Wednesday, January 11, 2012

Venerable magazine reveals: women are like so

I'm not sure if Simon Rich's recent "Shouts and Murmurs" is offensive to women who work in fashion, but if you remove "who work in fashion," it strikes me as a reasonable - the reasonable - interpretation. Oh, yes, of course, it's in fact witty commentary on the kind of men who think they are more important than everyone else, who inevitably find themselves with women in the fluffy-and-low-paid-yet-respectable-and-readily-ditchable-upon-marriage professions. It's not meant to be demeaning to those women, or to women generally, but as a gently self-deprecating (this "Simon" being a dude, and New Yorker writer) jab at the kind of men who see themselves as Big Deals. It's skewering that attitude, not celebrating it, and only a humorless feminist - only an intellectual-lightweight woman, oxymoron alert! - would miss that level of nuance. The essay is a riff on God's creation of the universe, but God has this pest of a girlfriend who demands attention, and is into stuff like clothes and bitching about other women. But God has important work to do! A dynamic that might strike you as familiar from life, or perhaps from "I Love Lucy."

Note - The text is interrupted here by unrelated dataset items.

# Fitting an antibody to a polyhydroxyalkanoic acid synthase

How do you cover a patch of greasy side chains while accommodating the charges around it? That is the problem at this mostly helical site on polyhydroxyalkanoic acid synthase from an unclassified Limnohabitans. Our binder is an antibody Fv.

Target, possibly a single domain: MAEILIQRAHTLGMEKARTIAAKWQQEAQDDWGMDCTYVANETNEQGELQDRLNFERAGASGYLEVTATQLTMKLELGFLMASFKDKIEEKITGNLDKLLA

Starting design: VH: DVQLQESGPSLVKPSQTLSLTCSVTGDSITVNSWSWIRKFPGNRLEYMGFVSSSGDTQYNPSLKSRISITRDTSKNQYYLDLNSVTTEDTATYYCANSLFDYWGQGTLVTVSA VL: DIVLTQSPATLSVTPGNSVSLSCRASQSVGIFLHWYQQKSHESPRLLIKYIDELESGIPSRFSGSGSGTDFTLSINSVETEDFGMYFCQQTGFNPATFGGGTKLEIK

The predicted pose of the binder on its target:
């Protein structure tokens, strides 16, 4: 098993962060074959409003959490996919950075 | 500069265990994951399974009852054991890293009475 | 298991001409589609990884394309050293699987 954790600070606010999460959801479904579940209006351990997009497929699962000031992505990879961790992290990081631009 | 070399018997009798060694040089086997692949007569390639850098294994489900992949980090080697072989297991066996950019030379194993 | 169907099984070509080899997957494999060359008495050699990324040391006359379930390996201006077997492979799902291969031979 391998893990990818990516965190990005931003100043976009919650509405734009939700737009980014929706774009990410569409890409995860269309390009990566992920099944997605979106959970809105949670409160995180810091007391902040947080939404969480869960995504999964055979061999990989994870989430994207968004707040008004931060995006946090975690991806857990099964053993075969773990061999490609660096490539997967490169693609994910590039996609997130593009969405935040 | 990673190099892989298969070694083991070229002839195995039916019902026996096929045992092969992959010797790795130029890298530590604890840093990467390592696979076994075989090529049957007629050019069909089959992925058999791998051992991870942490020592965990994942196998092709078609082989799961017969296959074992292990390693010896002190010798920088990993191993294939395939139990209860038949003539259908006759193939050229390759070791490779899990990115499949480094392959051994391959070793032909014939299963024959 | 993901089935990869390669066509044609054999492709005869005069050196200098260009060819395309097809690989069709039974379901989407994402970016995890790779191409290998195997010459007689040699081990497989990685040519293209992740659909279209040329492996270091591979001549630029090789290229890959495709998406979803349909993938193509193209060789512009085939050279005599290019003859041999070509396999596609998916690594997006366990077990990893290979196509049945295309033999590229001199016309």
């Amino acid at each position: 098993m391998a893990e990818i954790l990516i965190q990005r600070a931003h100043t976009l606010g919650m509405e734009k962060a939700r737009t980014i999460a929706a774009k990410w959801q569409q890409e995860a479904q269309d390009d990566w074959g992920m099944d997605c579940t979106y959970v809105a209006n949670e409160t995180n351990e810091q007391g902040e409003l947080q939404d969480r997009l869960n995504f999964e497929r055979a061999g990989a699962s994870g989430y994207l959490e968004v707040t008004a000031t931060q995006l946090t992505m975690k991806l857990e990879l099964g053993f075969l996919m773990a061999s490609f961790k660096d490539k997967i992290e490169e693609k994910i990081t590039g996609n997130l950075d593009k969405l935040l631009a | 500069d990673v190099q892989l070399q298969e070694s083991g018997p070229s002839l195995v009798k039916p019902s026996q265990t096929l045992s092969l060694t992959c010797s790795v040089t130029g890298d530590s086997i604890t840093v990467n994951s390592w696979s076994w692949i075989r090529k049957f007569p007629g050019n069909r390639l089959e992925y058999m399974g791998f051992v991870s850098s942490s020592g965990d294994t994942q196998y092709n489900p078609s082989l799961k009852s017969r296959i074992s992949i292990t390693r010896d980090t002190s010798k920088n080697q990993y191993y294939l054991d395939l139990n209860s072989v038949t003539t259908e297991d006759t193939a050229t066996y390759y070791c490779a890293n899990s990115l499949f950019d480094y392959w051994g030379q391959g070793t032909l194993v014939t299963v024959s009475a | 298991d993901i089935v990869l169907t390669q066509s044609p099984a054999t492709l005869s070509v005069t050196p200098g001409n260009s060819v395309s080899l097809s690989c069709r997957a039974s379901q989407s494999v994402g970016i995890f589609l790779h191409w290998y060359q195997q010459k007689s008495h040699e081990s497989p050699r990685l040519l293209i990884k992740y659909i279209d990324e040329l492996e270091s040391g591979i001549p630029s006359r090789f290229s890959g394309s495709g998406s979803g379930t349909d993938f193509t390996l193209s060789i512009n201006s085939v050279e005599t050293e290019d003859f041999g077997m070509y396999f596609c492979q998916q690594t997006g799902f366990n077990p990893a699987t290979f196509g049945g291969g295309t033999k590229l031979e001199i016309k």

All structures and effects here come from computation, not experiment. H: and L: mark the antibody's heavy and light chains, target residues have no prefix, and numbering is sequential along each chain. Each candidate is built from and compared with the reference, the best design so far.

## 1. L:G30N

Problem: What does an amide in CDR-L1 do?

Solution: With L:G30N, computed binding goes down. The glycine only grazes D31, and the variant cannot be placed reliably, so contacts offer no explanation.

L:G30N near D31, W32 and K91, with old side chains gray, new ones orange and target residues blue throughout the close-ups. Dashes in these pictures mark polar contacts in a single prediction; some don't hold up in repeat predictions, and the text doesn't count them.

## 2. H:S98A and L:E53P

Read the delightful romp of an essay alongside the same issue's (subscribers-only) fiction, and you may find yourself wondering how the New Yorker came to devote its January 9th issue to the pressing issue of Men's Rights. John Lanchester's story about a banker (the protagonist Is The One Percent, it's so timely!) with a wife who's spoiled, parasitic, lazy, vindictive, entitled... you get the idea. He's expecting a huge bonus, she's expecting him to get this huge bonus, he doesn't because 'in these economic times' it's not happening, etc. Ah, but the story is in fact a searing critique of capitalism! Capitalism gets critiqued, whereas Woman isn't so much critiqued as dismissed outright. A frivolous, unpleasant nothing. The wife craves the finer things in life, and who complains that her husband doesn't get how hard it is to order around servants all day. Ah, but you want fiction to challenge, this is a story, and it's missing the point if you read it with an eye for the PC! To which I'd respond, if the New Yorker copied and pasted a long-ish rant from a misogynistic blogger, tightened up the language, and ran that, calling it fiction, would we give that the "art" out?

This could be the segue to other thoughts on feminism. On how the shift towards referring to "spouses" when what's really meant is "wives" both does and doesn't help matters. On how the feminist issue for upper-middle-class give-or-take sorts these days is less that women are kept from reaching great heights and more that women are spared, for better or worse, the sense that doing so is the only option.

But I will let you ponder this yourselves, and will instead add something entirely unrelated, tied to the above only in that this is also from stuff I read travelling to and from Tucson. Isaac Bashevis Singer's The Manor, which turned out to be such busman's-holiday in terms of the ol' diss., as well as too short to fill the amount of flight time I needed it for, includes a reference to a Jewish child in late-nineteenth-century Poland owning - get this - a pony.